Grayling's grab for Stonehenge cash only confuses the issue

 

It's not been a good week for Chris Grayling. The transport secretary has more egg on his face after hailing transport ‘investment’ in the South West 'more than £2bn', despite the majority of the spending – the £1.6bn Stonehenge Tunnel – currently being unfunded.

It comes after Mr Grayling was lambasted at Prime Minister’s Questions over his handling of the Seaborne Freight fiasco. Labour leader Jeremy Corbyn cited a Freedom of Information disclosure to Transport Network showing that the Department for Transport (DfT) had shortcut its usual procurement processes.

”Local

To coincide with the transport secretary’s visit to the region to announce an £80m package for sea wall defences at Dawlish, just five years after the rail line was washed away, his department published a glossy brochure – whose purpose is, to say the least, slightly questionable – highlighting Government spending in the region.

On his visit to the region, for which the Dawlish announcement appears to have been delayed, Mr Grayling also confirmed £22.5m funding for a link road near Plymouth.
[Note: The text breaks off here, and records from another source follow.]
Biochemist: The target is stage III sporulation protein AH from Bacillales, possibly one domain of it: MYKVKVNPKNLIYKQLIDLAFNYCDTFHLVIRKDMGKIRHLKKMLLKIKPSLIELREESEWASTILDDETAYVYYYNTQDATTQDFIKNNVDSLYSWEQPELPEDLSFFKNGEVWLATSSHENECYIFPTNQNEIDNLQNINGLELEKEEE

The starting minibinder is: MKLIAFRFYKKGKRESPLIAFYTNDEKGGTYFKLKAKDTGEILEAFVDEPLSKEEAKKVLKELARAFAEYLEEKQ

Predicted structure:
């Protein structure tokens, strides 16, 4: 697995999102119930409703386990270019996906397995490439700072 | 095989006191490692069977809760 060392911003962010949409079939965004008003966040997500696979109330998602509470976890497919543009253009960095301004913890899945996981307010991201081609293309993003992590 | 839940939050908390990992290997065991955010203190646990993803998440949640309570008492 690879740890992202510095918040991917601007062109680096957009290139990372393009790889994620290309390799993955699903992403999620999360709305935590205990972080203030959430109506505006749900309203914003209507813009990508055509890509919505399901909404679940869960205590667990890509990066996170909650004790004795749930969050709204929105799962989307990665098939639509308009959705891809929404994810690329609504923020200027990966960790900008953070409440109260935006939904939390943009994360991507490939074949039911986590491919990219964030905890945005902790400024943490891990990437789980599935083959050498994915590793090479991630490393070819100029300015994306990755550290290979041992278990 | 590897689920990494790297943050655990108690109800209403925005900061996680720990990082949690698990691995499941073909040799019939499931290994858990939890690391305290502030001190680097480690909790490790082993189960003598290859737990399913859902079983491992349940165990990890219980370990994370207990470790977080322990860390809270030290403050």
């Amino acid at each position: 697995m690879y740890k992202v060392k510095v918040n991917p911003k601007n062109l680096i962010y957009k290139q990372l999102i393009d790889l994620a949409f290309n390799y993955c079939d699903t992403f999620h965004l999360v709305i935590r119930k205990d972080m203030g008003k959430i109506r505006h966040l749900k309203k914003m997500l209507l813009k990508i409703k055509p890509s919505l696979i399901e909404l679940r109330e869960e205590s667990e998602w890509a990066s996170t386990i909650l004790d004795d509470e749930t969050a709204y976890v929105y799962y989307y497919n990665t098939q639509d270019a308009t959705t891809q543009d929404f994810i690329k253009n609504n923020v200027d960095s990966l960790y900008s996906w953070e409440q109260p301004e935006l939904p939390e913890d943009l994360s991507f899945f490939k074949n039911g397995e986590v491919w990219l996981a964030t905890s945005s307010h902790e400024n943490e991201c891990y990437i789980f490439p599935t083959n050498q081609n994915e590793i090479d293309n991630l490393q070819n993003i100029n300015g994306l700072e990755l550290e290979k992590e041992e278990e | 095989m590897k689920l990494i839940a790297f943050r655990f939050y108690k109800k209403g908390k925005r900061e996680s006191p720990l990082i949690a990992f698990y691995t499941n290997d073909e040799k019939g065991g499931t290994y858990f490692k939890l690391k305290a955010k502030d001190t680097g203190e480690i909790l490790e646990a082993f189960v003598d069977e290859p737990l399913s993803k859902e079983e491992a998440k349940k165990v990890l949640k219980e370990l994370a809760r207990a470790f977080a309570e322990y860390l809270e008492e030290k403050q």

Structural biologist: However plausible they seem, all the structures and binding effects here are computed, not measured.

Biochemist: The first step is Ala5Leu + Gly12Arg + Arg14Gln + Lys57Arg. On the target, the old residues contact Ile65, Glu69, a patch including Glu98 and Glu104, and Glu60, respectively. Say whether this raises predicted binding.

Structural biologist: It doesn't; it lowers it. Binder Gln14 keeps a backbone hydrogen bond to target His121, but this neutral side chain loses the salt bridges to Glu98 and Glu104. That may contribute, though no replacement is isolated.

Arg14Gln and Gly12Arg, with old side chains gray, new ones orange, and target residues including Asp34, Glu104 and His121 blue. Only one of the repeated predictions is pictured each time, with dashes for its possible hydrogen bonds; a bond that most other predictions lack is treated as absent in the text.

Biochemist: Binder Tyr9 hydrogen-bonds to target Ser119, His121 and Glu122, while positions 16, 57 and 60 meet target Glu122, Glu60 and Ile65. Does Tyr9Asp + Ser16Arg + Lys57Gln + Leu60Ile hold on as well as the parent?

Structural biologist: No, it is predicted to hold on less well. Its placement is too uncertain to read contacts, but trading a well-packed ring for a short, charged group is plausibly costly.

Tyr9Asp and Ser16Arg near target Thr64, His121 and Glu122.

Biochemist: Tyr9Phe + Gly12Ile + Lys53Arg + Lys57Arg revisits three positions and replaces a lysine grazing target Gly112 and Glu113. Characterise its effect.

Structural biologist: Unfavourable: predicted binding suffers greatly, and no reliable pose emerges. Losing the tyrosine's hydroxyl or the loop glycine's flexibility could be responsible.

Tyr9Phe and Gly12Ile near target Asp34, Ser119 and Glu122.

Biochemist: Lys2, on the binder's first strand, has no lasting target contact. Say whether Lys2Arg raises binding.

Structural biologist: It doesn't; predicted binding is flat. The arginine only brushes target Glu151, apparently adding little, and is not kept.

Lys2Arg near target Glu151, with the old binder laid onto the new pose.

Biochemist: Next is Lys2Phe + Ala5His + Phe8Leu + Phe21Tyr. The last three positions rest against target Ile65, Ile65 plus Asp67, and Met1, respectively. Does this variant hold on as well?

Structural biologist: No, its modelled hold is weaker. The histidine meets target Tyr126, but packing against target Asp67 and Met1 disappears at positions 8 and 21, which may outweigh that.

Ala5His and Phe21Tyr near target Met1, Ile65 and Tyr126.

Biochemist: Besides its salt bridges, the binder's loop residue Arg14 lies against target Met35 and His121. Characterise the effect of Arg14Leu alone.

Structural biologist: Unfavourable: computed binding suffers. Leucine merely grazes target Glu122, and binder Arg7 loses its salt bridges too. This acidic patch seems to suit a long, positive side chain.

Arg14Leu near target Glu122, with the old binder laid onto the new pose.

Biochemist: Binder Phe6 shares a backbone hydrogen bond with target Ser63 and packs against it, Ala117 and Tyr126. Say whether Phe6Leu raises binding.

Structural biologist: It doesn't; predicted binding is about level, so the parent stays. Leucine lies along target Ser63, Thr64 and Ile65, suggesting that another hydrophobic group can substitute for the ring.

The brochure cites both funding pledges, but its biggest ticket item by far is the plan to build a tunnel at Stonehenge, at a cost of £1.6bn.

However, as Transport Network has reported, the DfT is waiting for the Treasury to clarify how the scheme will be paid for after confirming that it will not be financed through any form of private finance.

In a letter to the transport select committee the DfT’s permanent secretary, Bernadette Kelly, wrote: 'The business cases will be considered in 2019 as planned and the Department is working with HM Treasury to determine the funding route for these schemes as part of this process, but my Department's expectation is that public funding will need to be agreed as part of the spending review.'

The chancellor announced a total moratorium on existing forms of private finance in the Autumn Budget, alongside nearly £29bn for roads over five years through the National Roads Fund, the bulk (£25.3bn) of which will pay for the 2020-25 Highways England Road Investment Strategy (RIS2).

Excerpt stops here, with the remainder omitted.